Let patients know that there is no risk-free level of exposure to secondhand smoke, and advise them to avoid it.

Ask your patients if their home has been tested for radon.

For detailed information about radon, see the Agency for Toxic Substances and Disease Registry’s ATSDR Clinician Brief: Radon.

Reducing the Risk from Radon: Information and Interventions - A Guide for Health Care Providers

The Conference of Radiation Control Program Directors developed a guide for health care providers titled Reducing the Risk from Radon: Information and Interventions. [PDF-1.5MB] This guide was designed to furnish health care providers with the information they need to reduce their patients’ exposures to radon.

Help Patients Decide Whether to Get Lung Cancer Screening

Screening people at high risk for lung cancer can reduce deaths by finding lung cancer at an early stage, when treatment is more effective. Annual screening with low-dose computed tomography (LDCT) is the only test the U.S. Preventive Services Task Force (USPSTF) recommends for lung cancer screening. Many private insurers and Medicare cover annual LDCT screening for lung cancer for eligible patients, as well as a visit to decide if lung cancer screening is right for them.

Most people who should be screened for lung cancer do not receive it. Increasing knowledge about screening recommendations can help prevent deaths.

You can help—

  • Determine if your patients are eligible for lung cancer screening. The updated recommendations mean that more patients are eligible for lung cancer screening.
  • Make sure your patients understand the possible benefits and harms of screening.
  • Work with your patients to make decisions about screening.

Lung Cancer Risk Calculators

Clinical risk prediction calculators have been developed to—

  • Identify people at high risk for lung cancer.
  • Quantify the probability that a lung nodule found by lung cancer CT screening is malignant.

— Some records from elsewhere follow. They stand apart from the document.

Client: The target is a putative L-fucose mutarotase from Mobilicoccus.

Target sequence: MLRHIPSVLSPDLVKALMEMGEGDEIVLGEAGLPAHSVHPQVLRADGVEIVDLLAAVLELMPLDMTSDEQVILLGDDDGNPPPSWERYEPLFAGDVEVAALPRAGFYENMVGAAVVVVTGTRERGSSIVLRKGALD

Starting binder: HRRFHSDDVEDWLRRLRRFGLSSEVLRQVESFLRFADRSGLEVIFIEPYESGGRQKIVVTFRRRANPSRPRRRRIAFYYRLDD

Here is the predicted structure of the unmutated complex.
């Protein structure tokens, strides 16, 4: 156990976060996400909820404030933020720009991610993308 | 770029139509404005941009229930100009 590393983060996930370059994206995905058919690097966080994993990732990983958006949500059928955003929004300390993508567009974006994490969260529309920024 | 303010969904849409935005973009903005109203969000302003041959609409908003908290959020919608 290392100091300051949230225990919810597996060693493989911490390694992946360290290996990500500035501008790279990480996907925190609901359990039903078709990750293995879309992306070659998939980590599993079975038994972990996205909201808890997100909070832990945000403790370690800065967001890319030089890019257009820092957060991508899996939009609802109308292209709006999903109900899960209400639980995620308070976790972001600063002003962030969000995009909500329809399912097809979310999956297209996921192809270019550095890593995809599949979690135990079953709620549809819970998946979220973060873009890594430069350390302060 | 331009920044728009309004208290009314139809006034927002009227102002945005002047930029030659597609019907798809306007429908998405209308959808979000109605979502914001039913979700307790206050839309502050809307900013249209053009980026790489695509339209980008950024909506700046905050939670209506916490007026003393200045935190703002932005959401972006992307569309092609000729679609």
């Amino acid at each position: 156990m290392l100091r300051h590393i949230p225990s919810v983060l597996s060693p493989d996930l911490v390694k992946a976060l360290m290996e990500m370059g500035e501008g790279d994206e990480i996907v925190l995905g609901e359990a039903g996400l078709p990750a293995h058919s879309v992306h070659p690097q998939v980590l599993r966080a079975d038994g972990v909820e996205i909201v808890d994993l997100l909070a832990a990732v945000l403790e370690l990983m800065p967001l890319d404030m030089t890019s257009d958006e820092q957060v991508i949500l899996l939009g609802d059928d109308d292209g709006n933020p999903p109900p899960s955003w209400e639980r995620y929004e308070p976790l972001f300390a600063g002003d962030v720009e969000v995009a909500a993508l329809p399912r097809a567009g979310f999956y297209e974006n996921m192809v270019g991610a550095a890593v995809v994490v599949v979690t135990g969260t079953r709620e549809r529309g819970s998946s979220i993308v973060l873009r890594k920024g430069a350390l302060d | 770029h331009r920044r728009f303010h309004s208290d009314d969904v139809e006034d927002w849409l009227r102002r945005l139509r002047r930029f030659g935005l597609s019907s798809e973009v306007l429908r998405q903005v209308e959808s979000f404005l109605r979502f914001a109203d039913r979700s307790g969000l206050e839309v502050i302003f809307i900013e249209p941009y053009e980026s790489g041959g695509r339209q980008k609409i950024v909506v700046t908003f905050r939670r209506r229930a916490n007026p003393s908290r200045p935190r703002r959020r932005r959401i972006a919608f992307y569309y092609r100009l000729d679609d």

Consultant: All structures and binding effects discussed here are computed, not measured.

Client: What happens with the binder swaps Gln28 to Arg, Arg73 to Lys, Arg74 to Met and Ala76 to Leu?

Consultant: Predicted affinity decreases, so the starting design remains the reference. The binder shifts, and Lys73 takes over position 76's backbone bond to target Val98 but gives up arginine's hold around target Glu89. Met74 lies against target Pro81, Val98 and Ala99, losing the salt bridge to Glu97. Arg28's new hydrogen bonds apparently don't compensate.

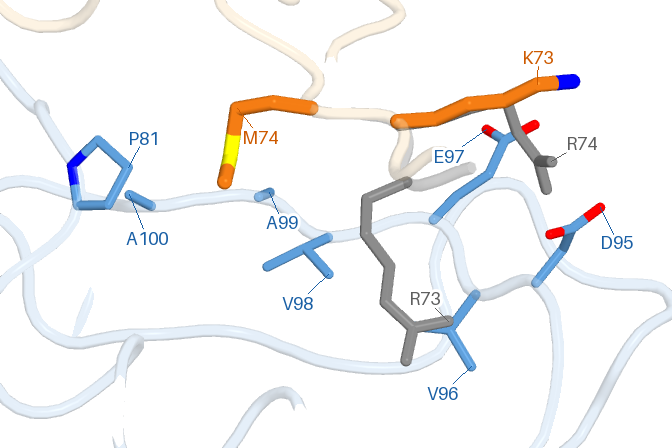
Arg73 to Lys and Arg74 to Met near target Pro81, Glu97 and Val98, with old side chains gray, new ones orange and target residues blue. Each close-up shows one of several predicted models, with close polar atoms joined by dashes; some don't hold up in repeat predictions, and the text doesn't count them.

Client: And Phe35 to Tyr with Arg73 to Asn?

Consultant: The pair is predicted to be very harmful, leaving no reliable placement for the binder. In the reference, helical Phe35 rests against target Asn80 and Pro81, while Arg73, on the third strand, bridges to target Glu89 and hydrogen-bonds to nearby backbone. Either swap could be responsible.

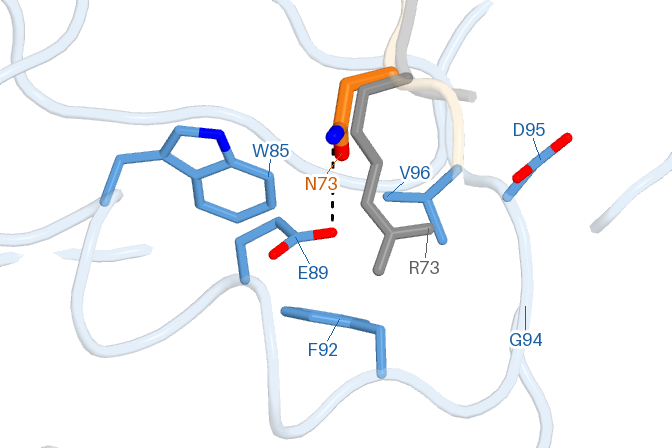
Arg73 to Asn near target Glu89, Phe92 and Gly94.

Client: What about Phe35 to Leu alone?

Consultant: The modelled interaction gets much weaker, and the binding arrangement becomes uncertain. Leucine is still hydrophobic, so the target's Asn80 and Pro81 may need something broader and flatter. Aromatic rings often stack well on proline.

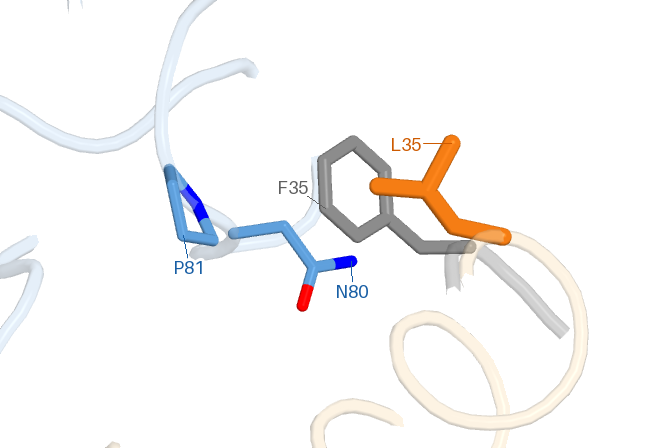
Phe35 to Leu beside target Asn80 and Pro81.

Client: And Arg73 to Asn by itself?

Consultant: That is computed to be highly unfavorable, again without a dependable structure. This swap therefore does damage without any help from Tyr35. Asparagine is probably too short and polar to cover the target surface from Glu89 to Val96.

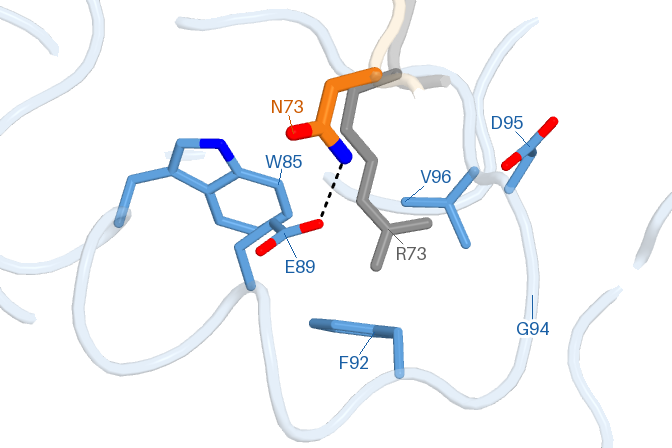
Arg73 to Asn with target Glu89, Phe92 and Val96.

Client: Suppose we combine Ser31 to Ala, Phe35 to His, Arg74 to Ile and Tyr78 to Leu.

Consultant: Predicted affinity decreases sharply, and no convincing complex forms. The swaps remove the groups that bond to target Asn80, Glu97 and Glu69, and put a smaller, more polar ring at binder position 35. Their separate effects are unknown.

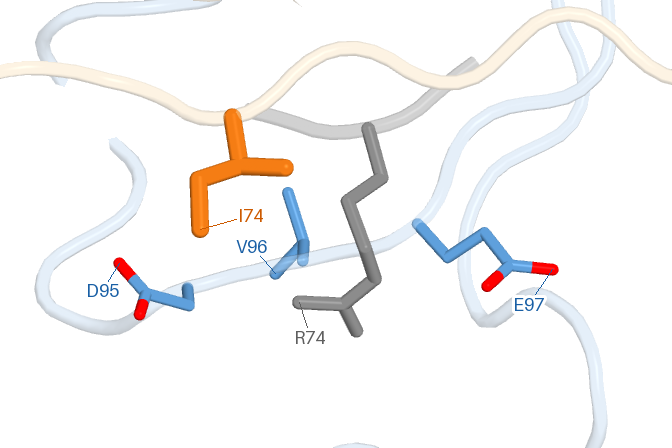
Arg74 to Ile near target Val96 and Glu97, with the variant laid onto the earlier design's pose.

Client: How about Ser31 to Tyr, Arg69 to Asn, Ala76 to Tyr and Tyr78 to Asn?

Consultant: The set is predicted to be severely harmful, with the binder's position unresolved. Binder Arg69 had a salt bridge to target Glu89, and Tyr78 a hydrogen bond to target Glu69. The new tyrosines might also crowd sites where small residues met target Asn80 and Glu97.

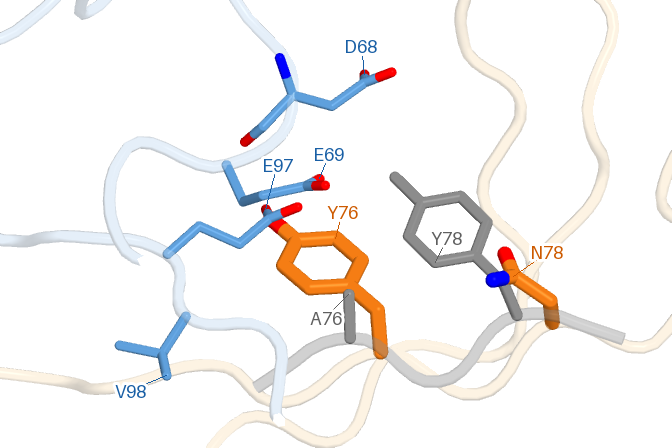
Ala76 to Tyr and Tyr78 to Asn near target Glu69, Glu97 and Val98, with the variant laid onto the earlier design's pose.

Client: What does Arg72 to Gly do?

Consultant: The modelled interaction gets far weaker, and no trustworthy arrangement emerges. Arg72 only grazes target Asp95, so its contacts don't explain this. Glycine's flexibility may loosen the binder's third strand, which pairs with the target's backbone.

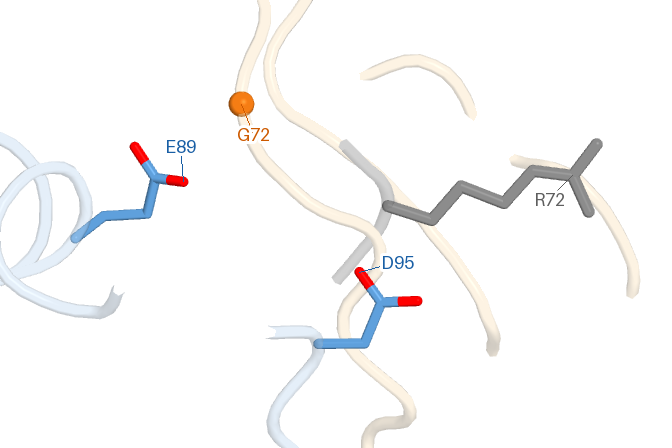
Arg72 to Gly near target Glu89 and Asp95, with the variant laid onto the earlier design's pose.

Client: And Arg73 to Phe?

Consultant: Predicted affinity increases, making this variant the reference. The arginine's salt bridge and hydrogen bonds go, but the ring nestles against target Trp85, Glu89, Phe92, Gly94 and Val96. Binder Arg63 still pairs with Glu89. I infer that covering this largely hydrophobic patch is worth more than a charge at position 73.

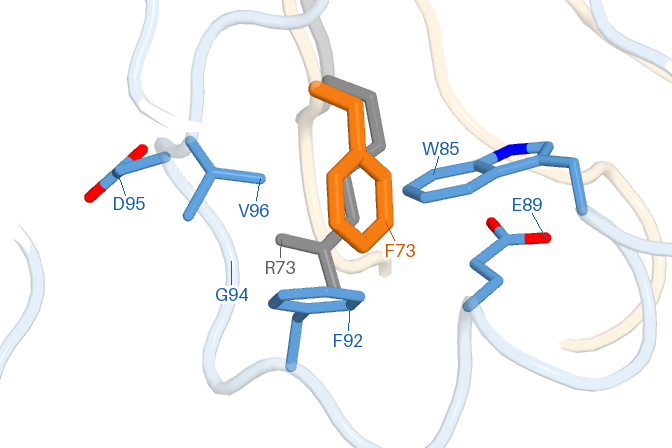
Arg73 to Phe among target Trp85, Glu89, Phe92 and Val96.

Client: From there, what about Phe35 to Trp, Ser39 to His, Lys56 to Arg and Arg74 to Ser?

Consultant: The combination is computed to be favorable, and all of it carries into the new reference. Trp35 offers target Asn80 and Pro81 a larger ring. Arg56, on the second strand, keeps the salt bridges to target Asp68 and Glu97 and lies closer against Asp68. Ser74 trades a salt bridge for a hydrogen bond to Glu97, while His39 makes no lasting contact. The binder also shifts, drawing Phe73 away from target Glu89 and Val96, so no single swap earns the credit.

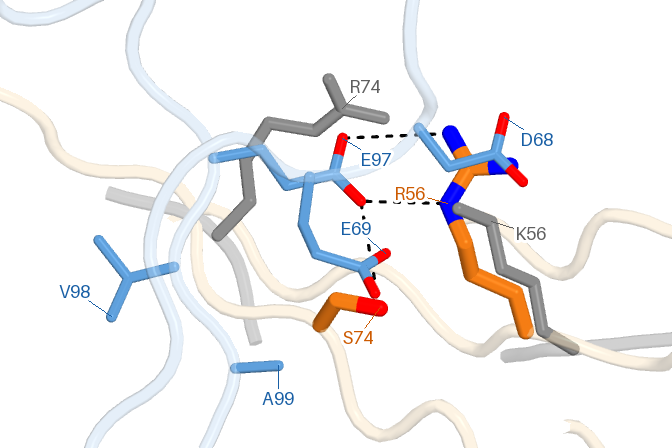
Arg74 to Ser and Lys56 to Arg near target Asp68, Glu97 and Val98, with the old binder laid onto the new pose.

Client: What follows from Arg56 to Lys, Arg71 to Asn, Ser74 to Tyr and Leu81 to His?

These calculators include an expanded list of risk factors in addition to smoking status and age. Radiologists have used the results from lung cancer risk calculators as part of decisions about follow-up management of lung nodules. Patients and primary care providers have used the results as part of the shared decision-making discussions recommended by the USPSTF and required by Centers for Medicare & Medicaid Services before the start of lung cancer screening.